Segment Start: SOURCE MATERIAL

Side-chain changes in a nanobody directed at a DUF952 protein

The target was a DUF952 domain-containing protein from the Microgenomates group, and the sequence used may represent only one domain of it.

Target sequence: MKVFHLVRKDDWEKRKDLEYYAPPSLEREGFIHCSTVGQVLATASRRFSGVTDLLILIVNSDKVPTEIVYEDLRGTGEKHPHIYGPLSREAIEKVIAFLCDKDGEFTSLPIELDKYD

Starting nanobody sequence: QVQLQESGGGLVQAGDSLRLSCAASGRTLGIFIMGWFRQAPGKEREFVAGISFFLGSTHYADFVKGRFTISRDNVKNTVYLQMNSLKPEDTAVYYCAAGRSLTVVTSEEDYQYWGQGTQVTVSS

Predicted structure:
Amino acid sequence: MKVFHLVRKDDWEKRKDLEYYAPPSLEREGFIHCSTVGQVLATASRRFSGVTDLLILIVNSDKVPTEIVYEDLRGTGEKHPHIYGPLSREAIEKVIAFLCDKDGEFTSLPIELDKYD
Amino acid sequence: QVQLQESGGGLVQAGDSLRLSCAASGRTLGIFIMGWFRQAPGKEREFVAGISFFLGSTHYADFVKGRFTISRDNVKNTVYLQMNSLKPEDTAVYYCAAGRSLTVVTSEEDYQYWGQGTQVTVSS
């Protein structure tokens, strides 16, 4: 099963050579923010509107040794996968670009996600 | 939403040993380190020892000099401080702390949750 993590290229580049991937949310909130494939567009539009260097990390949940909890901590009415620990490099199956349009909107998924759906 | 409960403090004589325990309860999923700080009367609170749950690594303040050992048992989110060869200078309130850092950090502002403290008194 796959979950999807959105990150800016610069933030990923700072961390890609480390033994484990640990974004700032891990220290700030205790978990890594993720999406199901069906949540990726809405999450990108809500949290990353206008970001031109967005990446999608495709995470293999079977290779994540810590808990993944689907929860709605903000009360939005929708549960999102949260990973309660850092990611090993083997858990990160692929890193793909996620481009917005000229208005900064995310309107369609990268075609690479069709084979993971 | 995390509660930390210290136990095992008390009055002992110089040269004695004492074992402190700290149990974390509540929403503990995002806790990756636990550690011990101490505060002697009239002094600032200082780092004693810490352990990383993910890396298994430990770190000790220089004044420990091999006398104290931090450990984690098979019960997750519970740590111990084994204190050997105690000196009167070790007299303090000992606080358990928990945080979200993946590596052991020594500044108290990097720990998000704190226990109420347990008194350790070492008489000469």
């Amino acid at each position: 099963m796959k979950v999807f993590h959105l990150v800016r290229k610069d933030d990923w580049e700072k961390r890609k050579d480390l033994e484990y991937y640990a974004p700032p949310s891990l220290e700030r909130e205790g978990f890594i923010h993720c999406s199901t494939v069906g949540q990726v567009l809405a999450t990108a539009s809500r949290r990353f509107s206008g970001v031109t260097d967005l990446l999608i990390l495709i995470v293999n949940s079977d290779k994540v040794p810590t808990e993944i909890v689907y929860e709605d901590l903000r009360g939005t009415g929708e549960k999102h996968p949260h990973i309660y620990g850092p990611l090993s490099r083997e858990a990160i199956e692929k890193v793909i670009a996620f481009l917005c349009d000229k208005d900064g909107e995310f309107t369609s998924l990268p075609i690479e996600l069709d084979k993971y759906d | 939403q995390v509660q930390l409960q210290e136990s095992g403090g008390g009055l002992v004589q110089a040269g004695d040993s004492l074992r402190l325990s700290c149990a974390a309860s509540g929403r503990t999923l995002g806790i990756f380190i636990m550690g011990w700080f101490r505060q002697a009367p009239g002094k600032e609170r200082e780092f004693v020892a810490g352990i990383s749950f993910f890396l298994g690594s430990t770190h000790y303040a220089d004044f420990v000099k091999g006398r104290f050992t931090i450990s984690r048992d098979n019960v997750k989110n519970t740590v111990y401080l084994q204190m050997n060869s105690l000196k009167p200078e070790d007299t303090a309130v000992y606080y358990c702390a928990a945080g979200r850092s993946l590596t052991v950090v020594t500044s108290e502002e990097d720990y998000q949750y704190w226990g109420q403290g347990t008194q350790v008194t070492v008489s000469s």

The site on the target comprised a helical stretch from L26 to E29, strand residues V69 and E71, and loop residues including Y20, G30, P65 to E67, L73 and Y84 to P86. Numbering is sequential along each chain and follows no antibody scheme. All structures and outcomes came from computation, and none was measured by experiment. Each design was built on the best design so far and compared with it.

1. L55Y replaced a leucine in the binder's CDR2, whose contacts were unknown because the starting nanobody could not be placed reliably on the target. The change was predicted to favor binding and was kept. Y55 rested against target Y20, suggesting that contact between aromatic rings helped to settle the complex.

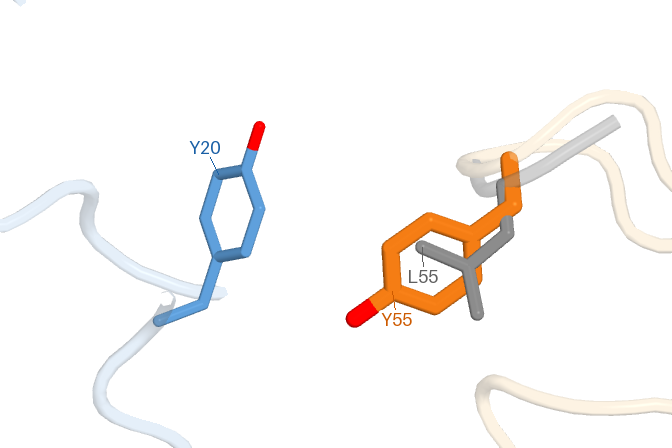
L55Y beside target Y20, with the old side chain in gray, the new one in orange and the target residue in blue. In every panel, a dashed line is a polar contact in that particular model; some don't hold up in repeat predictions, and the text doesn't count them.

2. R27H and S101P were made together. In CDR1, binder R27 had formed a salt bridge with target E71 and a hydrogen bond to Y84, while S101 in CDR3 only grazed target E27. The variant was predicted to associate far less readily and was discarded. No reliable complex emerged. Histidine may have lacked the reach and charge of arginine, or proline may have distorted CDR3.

Segment End: SOURCE MATERIAL

» **REQUIRED WORK**
Lines holding "QVQLQESGGGLVQAGDSLRLSCAASGRTLGIFIMGWFRQAPGKEREFVAGISFFLGSTHYADFVKGRFTISRDNVKNTVYLQMNSLKPEDTAVYYCAAGRSLTVVTSEEDYQYWGQGTQVTVSS": copy each one from the records above.

» **COMPLETED TASK**
Starting nanobody sequence: QVQLQESGGGLVQAGDSLRLSCAASGRTLGIFIMGWFRQAPGKEREFVAGISFFLGSTHYADFVKGRFTISRDNVKNTVYLQMNSLKPEDTAVYYCAAGRSLTVVTSEEDYQYWGQGTQVTVSS
Amino acid sequence: QVQLQESGGGLVQAGDSLRLSCAASGRTLGIFIMGWFRQAPGKEREFVAGISFFLGSTHYADFVKGRFTISRDNVKNTVYLQMNSLKPEDTAVYYCAAGRSLTVVTSEEDYQYWGQGTQVTVSS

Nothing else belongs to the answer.